WORK ITEM: If a line in the data has the string "bound", please show it.

╭─ RAW DATA

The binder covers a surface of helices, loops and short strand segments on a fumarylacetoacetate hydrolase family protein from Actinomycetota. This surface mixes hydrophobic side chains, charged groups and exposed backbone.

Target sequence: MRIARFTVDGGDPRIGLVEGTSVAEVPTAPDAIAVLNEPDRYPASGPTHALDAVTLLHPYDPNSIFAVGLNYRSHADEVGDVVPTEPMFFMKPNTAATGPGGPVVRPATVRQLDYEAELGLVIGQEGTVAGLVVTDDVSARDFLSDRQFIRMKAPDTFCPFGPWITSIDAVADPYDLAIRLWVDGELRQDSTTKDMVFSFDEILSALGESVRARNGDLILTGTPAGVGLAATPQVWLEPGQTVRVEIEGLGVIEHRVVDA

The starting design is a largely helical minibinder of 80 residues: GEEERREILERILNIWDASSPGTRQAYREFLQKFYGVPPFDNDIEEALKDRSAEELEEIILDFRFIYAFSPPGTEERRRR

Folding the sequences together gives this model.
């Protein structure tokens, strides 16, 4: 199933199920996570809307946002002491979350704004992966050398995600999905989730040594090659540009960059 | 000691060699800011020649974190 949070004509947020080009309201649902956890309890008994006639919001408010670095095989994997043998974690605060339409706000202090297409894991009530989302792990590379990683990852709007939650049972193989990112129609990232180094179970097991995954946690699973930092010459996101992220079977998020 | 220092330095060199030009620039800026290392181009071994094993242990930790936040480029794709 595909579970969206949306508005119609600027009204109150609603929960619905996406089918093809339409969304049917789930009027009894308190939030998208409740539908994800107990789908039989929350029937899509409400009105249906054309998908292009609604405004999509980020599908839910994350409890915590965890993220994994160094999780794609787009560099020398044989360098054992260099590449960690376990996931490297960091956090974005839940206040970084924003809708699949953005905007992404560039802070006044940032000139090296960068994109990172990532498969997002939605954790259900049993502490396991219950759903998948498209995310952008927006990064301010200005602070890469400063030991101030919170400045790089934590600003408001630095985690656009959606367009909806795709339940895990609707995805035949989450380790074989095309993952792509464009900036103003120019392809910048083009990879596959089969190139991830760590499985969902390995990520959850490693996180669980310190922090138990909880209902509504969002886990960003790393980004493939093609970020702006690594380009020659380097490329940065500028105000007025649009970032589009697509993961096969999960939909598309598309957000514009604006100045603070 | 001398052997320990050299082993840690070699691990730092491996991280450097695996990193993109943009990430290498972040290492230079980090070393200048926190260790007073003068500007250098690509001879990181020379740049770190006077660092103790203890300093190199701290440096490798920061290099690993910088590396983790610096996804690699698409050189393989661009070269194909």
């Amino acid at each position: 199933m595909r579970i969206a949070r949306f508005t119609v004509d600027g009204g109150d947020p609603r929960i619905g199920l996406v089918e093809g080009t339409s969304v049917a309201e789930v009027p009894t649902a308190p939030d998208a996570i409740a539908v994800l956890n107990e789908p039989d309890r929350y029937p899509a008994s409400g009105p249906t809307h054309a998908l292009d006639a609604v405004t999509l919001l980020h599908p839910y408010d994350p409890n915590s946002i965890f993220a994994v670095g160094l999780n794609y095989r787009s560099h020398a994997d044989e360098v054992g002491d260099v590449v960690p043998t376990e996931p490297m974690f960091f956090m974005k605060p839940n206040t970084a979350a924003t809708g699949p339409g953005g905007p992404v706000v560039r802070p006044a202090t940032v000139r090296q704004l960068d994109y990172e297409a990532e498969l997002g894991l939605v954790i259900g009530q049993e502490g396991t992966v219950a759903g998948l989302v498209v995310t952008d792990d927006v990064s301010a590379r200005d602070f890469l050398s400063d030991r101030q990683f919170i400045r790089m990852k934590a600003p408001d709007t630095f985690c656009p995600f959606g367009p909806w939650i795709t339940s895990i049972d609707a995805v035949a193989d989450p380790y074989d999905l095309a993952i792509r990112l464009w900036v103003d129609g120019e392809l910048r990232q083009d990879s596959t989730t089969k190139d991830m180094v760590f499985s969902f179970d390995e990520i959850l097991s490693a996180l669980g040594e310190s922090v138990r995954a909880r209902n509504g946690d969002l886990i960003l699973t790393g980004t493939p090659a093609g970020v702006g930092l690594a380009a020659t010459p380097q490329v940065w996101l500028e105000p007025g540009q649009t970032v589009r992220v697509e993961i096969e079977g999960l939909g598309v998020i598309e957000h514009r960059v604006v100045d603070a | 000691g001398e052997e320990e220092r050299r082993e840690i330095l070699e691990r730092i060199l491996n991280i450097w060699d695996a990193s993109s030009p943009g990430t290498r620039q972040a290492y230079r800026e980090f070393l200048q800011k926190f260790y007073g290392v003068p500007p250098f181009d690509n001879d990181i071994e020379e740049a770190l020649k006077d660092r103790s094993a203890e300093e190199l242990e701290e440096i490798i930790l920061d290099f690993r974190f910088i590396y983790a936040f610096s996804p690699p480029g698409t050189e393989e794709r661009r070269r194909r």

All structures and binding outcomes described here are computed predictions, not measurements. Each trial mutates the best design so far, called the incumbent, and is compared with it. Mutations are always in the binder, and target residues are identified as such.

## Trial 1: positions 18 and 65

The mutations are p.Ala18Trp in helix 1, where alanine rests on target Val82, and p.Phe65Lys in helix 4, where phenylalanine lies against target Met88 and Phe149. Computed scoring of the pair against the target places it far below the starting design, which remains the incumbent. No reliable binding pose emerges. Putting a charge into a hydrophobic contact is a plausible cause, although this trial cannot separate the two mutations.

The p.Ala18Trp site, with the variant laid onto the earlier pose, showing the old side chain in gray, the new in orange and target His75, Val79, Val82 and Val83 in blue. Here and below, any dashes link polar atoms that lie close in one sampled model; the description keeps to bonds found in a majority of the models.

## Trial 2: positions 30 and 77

╰─
╭─ RAW DATA

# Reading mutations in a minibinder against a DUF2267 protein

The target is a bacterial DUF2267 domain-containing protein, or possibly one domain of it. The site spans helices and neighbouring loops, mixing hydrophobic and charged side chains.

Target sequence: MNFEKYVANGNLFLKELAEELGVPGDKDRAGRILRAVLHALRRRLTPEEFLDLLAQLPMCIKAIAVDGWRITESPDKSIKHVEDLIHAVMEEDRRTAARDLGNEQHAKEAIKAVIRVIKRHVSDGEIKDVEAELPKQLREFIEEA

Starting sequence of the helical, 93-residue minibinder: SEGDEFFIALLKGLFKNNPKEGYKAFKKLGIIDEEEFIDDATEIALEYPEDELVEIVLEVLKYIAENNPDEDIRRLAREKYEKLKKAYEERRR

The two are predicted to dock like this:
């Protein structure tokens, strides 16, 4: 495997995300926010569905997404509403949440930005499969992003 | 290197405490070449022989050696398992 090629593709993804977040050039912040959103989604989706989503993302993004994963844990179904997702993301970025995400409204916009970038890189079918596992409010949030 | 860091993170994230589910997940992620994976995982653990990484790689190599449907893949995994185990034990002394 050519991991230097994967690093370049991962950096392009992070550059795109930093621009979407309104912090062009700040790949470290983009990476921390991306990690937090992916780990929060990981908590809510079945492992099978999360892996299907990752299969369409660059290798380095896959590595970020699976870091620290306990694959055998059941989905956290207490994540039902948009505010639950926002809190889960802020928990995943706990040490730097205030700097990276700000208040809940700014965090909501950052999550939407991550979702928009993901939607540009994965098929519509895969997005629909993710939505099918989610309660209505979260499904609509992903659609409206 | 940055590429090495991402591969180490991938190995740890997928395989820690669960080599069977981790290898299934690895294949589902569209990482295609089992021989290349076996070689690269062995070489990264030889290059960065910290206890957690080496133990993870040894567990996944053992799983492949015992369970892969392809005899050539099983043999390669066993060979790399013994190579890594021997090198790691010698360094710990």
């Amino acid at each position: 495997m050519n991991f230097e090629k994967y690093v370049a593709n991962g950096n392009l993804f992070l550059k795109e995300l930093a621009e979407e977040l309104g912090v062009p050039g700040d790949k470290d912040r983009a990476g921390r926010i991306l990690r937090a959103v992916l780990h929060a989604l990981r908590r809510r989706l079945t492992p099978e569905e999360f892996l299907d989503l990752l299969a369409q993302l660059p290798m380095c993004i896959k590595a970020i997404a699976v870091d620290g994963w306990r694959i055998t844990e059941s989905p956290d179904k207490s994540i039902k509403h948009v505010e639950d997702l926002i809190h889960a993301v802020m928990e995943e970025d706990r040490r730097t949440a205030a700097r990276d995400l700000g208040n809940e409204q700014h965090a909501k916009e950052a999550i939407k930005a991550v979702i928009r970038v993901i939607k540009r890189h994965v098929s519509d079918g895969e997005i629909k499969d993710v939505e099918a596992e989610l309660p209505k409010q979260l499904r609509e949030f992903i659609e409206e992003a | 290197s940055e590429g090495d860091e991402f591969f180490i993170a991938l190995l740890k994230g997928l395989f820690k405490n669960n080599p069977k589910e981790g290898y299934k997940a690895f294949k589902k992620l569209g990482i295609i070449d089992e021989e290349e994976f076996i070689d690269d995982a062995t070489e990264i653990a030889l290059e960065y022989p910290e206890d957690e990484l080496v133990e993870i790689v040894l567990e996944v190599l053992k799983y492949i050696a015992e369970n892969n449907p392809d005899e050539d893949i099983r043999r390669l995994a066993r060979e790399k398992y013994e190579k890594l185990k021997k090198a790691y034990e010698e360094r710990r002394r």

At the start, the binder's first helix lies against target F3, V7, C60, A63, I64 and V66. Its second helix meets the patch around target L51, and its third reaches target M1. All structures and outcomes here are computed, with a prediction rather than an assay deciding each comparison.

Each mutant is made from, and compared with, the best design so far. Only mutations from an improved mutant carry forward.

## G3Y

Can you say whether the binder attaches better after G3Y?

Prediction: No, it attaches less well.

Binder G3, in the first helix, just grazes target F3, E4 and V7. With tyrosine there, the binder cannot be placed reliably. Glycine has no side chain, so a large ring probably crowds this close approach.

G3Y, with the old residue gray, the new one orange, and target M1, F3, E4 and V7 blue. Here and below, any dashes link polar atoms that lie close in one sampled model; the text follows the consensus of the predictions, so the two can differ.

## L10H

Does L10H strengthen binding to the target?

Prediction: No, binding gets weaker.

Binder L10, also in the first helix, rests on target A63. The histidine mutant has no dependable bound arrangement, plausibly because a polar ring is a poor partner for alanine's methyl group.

╰─
╭─ RAW DATA

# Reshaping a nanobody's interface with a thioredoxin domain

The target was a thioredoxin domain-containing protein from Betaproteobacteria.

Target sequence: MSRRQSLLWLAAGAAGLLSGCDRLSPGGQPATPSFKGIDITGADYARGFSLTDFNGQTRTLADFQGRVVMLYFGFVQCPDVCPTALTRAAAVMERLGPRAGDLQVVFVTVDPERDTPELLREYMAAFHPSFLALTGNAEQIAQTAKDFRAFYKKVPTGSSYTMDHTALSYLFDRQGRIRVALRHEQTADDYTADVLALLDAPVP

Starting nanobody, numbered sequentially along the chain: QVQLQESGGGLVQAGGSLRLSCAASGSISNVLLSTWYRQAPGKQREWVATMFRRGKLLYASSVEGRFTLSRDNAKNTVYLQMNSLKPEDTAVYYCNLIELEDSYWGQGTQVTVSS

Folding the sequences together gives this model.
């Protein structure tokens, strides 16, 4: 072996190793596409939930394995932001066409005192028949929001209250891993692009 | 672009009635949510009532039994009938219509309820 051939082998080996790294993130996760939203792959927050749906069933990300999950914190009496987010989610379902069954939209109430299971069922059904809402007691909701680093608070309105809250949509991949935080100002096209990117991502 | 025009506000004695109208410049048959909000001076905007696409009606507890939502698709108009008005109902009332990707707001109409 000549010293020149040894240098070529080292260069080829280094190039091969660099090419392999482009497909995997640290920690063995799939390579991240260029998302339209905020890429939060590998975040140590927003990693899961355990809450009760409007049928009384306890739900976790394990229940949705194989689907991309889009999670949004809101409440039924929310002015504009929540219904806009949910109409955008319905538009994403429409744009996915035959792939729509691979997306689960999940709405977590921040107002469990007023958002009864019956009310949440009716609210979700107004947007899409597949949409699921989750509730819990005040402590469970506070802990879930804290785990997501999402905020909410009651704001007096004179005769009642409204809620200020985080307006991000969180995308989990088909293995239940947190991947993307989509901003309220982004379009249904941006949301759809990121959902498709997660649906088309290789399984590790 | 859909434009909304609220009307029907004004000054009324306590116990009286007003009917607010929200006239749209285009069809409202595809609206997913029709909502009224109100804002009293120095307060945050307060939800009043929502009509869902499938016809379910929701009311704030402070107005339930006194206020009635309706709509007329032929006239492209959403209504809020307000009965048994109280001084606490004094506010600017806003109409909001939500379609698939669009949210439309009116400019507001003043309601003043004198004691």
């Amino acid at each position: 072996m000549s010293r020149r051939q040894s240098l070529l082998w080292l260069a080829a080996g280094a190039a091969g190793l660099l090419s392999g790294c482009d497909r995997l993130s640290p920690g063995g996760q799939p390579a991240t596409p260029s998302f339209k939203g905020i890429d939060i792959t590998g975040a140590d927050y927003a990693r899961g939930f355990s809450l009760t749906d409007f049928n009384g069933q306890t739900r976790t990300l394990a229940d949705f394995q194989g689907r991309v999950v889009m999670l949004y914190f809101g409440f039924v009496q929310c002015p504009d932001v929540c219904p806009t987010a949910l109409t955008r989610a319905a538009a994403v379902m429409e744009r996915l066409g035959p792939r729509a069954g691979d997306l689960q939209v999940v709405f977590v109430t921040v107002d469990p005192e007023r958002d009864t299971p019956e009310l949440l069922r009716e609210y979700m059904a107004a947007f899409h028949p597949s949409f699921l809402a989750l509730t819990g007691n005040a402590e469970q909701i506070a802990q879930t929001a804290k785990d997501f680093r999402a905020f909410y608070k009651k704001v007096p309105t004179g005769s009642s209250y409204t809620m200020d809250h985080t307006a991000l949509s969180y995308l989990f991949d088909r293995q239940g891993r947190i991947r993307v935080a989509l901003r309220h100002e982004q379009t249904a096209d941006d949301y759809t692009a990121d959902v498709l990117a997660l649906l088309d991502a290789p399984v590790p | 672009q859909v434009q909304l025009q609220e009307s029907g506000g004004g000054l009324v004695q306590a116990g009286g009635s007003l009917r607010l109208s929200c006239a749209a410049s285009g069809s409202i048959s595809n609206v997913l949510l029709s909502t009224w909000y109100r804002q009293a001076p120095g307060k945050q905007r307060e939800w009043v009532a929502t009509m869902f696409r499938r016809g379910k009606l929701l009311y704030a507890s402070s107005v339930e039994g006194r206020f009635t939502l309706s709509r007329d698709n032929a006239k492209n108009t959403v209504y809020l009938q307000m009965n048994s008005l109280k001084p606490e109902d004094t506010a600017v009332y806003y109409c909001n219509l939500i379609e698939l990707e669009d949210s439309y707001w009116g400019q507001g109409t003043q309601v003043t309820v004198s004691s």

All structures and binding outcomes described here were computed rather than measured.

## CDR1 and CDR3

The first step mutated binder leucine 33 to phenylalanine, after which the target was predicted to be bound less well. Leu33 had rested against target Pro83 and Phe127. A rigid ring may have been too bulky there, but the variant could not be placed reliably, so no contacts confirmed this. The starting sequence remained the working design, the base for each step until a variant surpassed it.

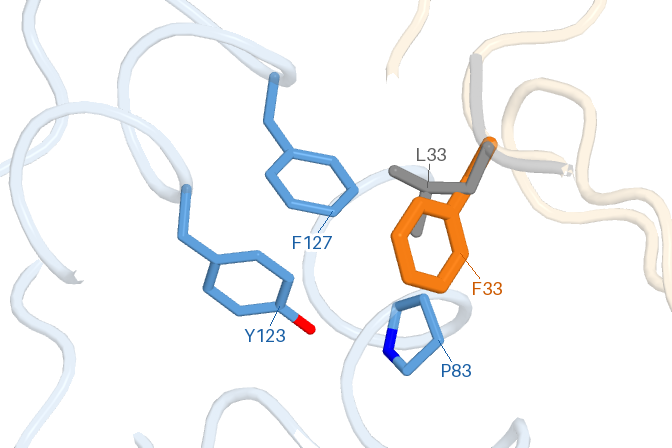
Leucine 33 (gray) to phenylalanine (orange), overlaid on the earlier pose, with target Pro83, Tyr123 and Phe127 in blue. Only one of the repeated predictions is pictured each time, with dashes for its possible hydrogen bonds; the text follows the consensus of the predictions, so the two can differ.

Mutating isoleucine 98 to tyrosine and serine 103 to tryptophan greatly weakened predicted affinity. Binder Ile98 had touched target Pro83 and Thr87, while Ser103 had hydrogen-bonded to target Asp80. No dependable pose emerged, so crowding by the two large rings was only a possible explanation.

╰─

ANSWER TO THIS PROBLEM:
Binder L10, also in the first helix, rests on target A63. The histidine mutant has no dependable bound arrangement, plausibly because a polar ring is a poor partner for alanine's methyl group.
The first step mutated binder leucine 33 to phenylalanine, after which the target was predicted to be bound less well. Leu33 had rested against target Pro83 and Phe127. A rigid ring may have been too bulky there, but the variant could not be placed reliably, so no contacts confirmed this. The starting sequence remained the working design, the base for each step until a variant surpassed it.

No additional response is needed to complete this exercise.